I was beginning to regret our conversation.
She sat on a rock and opened her pack. I expected a baggie of gorp but she had some jerky instead. She held out a strip to me. “Elk,” she said.
Elk jerky as a peace offering? That’s a start.
We chewed our jerky in silence.
“Don’t be so afraid,” I said. “The world isn’t that bad.”
“Who said I’m scared? Aren’t you scared?”
The residue of the world was all over me, still, from the towns and cities I came through to get here. Civilization. The people, the tourists, the park ranger, all indifferent or demanding, they just get in the way.
“I’m not scared.
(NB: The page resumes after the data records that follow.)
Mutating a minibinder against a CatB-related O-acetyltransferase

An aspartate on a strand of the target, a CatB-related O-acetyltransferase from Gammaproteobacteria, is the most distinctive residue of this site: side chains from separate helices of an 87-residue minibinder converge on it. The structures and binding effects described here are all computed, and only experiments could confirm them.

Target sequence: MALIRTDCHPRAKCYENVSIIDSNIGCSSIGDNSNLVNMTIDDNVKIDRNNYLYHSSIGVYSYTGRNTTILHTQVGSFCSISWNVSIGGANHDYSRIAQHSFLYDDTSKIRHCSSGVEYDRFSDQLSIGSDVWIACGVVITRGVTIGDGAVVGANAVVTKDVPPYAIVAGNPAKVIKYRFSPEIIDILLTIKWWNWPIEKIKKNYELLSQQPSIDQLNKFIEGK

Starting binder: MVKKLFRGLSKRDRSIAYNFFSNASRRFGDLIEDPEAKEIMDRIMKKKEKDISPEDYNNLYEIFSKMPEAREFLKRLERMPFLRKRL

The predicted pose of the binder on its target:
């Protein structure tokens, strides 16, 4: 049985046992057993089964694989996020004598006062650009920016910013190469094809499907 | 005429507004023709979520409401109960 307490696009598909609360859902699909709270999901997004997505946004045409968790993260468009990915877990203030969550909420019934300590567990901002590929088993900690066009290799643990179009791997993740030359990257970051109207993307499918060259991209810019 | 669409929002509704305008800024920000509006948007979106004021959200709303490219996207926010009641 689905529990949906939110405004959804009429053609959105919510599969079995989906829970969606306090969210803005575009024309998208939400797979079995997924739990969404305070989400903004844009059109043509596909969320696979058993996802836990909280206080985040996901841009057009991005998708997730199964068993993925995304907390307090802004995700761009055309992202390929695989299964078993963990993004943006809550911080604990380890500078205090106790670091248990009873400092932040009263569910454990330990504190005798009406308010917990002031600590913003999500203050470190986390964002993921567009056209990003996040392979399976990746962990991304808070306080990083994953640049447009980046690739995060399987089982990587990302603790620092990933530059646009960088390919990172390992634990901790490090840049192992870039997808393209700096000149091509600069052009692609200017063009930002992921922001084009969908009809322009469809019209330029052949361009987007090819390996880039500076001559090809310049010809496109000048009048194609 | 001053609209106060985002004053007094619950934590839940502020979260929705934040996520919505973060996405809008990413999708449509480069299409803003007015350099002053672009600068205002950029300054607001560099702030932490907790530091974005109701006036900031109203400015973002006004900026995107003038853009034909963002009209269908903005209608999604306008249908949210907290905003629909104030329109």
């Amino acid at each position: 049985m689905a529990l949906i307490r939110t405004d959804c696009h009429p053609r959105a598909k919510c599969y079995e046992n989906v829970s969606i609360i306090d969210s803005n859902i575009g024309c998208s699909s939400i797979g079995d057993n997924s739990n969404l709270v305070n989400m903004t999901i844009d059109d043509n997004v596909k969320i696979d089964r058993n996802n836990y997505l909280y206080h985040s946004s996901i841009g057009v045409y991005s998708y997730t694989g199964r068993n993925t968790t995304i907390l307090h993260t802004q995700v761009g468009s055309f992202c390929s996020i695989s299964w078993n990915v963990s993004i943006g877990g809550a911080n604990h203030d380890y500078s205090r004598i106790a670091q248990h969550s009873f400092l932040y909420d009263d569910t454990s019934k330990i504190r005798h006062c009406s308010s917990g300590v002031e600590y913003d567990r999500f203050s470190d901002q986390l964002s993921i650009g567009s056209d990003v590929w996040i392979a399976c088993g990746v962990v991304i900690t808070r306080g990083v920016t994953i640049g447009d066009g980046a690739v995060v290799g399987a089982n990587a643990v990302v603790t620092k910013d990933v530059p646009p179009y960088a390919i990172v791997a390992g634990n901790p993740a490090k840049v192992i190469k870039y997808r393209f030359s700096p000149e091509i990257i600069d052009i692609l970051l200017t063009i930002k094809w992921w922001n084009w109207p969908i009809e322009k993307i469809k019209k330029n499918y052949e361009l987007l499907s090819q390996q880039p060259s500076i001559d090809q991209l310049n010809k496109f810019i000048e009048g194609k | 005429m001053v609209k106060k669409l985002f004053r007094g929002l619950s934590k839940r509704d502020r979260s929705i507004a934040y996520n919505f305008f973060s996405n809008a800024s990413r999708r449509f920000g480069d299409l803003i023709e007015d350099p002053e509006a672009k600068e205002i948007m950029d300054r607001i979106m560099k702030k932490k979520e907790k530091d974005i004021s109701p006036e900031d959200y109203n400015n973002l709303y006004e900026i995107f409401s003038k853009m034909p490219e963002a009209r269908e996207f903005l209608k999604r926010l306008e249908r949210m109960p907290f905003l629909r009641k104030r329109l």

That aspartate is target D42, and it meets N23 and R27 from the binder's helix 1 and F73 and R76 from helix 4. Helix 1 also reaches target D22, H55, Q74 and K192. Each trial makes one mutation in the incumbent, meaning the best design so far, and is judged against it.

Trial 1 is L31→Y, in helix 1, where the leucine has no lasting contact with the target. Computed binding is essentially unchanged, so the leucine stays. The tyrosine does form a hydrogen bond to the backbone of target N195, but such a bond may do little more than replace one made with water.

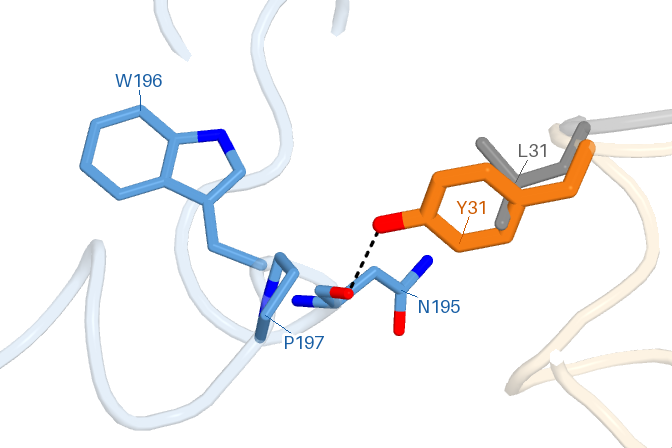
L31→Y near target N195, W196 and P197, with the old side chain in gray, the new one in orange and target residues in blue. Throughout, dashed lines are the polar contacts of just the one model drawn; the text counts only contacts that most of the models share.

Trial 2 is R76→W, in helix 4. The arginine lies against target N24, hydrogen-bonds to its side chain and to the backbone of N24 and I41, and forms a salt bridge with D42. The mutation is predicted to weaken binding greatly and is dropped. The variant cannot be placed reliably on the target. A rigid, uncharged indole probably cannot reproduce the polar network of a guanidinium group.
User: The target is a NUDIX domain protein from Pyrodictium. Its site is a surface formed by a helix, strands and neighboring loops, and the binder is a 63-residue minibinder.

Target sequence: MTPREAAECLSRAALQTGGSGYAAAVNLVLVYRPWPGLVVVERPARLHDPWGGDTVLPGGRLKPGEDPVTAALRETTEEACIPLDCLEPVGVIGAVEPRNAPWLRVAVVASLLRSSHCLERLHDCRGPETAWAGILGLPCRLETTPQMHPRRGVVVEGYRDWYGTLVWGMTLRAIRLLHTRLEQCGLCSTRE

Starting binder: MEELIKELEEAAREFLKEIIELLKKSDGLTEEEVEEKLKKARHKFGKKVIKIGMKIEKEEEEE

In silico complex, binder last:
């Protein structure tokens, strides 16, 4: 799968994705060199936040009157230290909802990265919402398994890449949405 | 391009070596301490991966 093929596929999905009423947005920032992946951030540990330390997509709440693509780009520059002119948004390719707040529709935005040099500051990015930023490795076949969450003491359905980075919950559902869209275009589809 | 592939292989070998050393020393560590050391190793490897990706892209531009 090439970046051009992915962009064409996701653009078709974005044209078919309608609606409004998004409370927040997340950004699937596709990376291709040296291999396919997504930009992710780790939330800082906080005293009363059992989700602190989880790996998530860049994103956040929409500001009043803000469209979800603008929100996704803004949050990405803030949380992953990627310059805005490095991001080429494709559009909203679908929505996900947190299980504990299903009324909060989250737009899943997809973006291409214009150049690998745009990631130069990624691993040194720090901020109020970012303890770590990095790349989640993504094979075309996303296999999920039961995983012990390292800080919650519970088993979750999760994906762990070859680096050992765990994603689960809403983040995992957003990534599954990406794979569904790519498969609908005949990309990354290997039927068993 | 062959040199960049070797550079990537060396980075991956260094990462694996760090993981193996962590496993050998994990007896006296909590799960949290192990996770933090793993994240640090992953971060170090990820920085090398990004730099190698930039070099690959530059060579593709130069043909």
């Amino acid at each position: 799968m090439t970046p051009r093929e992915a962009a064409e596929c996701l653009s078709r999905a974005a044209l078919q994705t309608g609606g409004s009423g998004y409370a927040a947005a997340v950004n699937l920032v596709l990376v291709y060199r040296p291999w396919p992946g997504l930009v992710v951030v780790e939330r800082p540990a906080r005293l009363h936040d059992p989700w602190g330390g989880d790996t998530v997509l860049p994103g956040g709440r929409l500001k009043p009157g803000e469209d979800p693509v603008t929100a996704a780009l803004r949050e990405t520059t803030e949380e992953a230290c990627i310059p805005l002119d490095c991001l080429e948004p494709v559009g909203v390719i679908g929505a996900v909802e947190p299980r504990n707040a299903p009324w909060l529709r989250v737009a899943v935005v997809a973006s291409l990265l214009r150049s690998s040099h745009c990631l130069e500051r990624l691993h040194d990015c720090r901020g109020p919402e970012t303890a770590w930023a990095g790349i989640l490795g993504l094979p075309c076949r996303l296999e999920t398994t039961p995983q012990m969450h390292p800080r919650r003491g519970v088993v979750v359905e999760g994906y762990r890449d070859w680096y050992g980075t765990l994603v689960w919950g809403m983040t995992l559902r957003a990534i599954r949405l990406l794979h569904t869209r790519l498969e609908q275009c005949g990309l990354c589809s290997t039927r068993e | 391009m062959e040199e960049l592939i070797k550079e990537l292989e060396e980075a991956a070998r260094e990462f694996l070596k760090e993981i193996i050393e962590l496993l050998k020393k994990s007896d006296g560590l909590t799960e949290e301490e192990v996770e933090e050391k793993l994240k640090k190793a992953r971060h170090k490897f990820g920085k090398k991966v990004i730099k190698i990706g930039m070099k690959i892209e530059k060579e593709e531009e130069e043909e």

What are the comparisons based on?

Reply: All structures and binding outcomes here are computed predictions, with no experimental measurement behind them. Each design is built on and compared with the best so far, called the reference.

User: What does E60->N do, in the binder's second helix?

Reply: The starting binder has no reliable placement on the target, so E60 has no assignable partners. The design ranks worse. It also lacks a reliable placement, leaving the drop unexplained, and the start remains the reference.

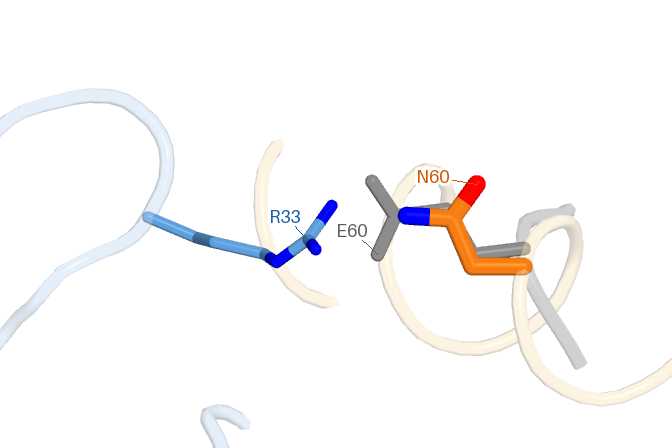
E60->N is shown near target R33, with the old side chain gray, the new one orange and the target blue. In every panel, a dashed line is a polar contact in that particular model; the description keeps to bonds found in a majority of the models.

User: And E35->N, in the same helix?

But I’m concerned.”
“’It’s not dark yet, but it’s getting there.’” She sang this in a mock cracked voice.
“I have trouble getting past his whole Christian period.”
She chewed and looked into the trees. “Yeah, but he was…is… on the side of evolution.”
“Is it really either/or?”
“Pretty much. We will evolve or die off. Some fight it. Many fight it, these days. Most people it seems. It’s fashionable to fight it and be proudly sinking.”
“Fuck ‘em,” I said with a little too much emphasis on the F-word.
She stood up. “I told you I don’t like that word. What’s wrong with you?”
“I’ve been cast aside,” I said. “And I can’t shake it off today.”
“And you’re rigid. Life can only disappoint the rigid and righteous.”
She gathered her stuff and moved off down the trail.
“And cursing doesn’t mean shit,” I said. “It’s just expression.”
Suffice it to say, we agreed to disagree. Or at least I did.
Later, I pitched my tent and sat watching darkness fall. One thing about the mountains. Once the summer sun sets behind a ridge or peak, the temperature drops immediately. That’s unlike the humid eastern mountains where the heat lingers in the thick air. That heavy heat has no where to go, the valleys trapping it, forming puddles of swampy June air. Up here, in a high Rocky Mountain valley, it’s easier to shake it off because the air is thin and much of the heat just lifts away.
At least that’s what I tell myself. But I’m no scientist.